Selon Jean-René Galekwa, gouverneur intérimaire du Sud-Ubangi, la personne décédée avait développé des symptômes dans la province de la Tshopo, notamment à Kisangani, où des cas avaient déjà été signalés. Avant de rejoindre le Sud-Ubangi, le patient avait voyagé au Rwanda, en Ouganda et dans la province de l’Ituri. Il a ensuite poursuivi son déplacement par voie fluviale, en empruntant le fleuve Congo. Cet itinéraire inquiète les autorités sanitaires, qui redoutent une propagation du virus le long du trajet effectué par le malade et le bateau. Face au risque de transmission, les autorités ont identifié 38 personnes ayant été en contact avec le patient. Elles ont été placées en quarantaine afin de limiter les risques de propagation.
Cette mesure intervient alors que la flambée, détectée depuis la mi-mai, s’étend à une septième province congolaise. Les autorités renforcent également la surveillance des contacts, le dépistage et les mesures de prévention pour contenir l’épidémie. Cette nouvelle extension géographique constitue la 17e épidémie d’Ebola enregistrée en RDC. Selon les derniers chiffres communiqués par les autorités congolaises, la flambée a déjà provoqué plus de 3 300 décès sur près de 6 800 cas confirmés. La progression du virus intervient dans un contexte sanitaire particulièrement difficile dans plusieurs régions du pays. Dans l’est de la RDC, les violences armées qui durent depuis plusieurs décennies compliquent l’accès aux populations et fragilisent les infrastructures de santé.

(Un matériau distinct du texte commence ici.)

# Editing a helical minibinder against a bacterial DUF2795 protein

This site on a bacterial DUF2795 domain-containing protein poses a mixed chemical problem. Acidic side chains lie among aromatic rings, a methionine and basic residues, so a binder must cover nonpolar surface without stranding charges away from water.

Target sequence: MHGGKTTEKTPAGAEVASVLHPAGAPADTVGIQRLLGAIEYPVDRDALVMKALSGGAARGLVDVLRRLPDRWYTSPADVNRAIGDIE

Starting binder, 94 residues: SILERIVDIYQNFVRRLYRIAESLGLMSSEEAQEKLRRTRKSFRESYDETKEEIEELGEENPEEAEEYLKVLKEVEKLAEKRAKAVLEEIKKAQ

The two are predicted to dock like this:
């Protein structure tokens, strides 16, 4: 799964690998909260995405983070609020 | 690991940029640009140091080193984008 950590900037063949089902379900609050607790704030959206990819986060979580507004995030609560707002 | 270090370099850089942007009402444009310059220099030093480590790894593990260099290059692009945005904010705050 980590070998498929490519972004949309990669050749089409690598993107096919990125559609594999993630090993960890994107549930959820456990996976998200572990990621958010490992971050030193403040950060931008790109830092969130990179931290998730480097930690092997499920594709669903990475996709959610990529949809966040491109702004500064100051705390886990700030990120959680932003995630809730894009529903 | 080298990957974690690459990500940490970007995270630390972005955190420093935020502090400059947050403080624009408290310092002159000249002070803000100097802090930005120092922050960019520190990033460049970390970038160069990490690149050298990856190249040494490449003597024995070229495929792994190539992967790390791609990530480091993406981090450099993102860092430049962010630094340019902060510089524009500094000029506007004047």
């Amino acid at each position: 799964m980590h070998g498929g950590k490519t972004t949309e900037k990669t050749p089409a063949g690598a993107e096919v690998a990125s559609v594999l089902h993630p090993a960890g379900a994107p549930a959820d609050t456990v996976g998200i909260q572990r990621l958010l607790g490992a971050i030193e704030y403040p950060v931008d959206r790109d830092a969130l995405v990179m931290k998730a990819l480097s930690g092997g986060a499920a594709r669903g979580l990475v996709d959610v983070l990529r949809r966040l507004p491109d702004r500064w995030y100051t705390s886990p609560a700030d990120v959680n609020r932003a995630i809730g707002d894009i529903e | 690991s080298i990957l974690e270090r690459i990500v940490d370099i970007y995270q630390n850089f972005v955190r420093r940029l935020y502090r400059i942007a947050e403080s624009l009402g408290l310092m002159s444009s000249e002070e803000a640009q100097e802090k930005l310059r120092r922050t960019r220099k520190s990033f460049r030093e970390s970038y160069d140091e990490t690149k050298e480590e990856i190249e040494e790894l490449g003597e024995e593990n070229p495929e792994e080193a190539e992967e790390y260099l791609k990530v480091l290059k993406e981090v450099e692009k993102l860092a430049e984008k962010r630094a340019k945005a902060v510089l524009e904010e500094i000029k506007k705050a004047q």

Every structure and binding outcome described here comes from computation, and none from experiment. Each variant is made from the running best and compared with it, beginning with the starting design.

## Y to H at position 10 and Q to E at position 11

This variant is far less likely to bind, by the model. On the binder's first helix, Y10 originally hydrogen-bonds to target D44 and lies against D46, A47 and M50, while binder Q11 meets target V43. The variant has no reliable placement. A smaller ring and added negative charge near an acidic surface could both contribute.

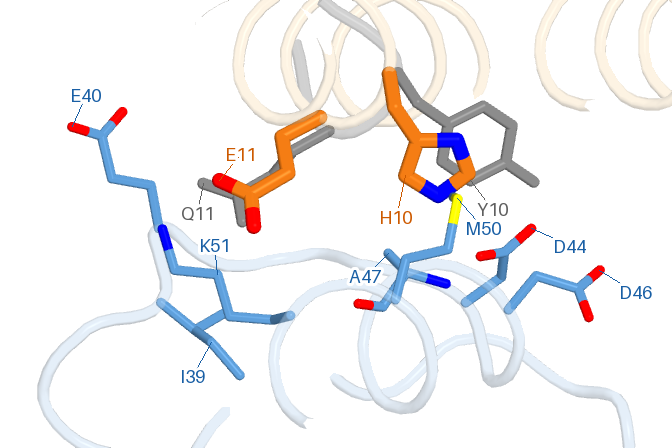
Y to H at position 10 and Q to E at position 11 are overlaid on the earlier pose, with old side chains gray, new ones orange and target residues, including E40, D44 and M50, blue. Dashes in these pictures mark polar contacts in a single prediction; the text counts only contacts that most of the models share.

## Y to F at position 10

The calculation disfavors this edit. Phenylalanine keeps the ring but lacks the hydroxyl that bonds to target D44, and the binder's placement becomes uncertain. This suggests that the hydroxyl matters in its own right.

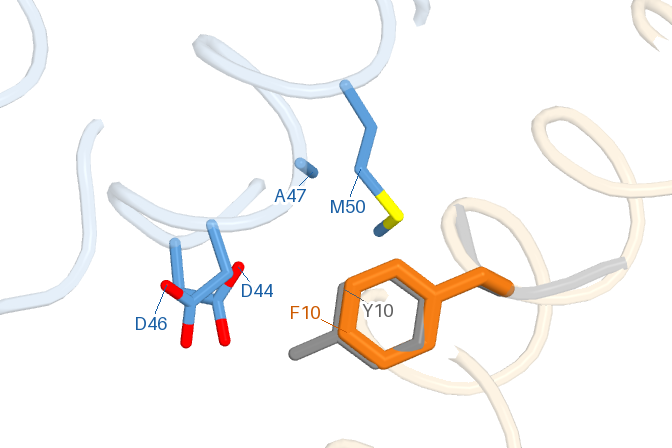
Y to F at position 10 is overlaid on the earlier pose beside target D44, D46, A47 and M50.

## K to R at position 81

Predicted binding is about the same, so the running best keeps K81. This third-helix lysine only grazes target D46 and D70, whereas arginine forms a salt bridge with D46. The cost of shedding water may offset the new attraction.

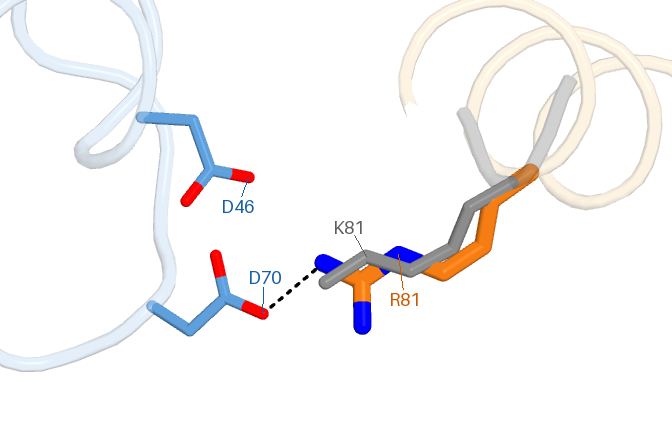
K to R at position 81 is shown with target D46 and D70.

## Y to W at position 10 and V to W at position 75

Il convient de souligner que l’épidémie actuelle est liée à la souche Bundibugyo du virus Ebola. En effet, contrairement à d’autres souches, aucun vaccin ou traitement n’est actuellement homologué spécifiquement contre cette variante. Selon les informations, des recherches et des essais médicaux sont toutefois en cours pour développer des solutions adaptées. En attendant, les autorités sanitaires misent sur la surveillance épidémiologique, le dépistage et la prévention pour éviter une propagation plus large du virus dans le pays.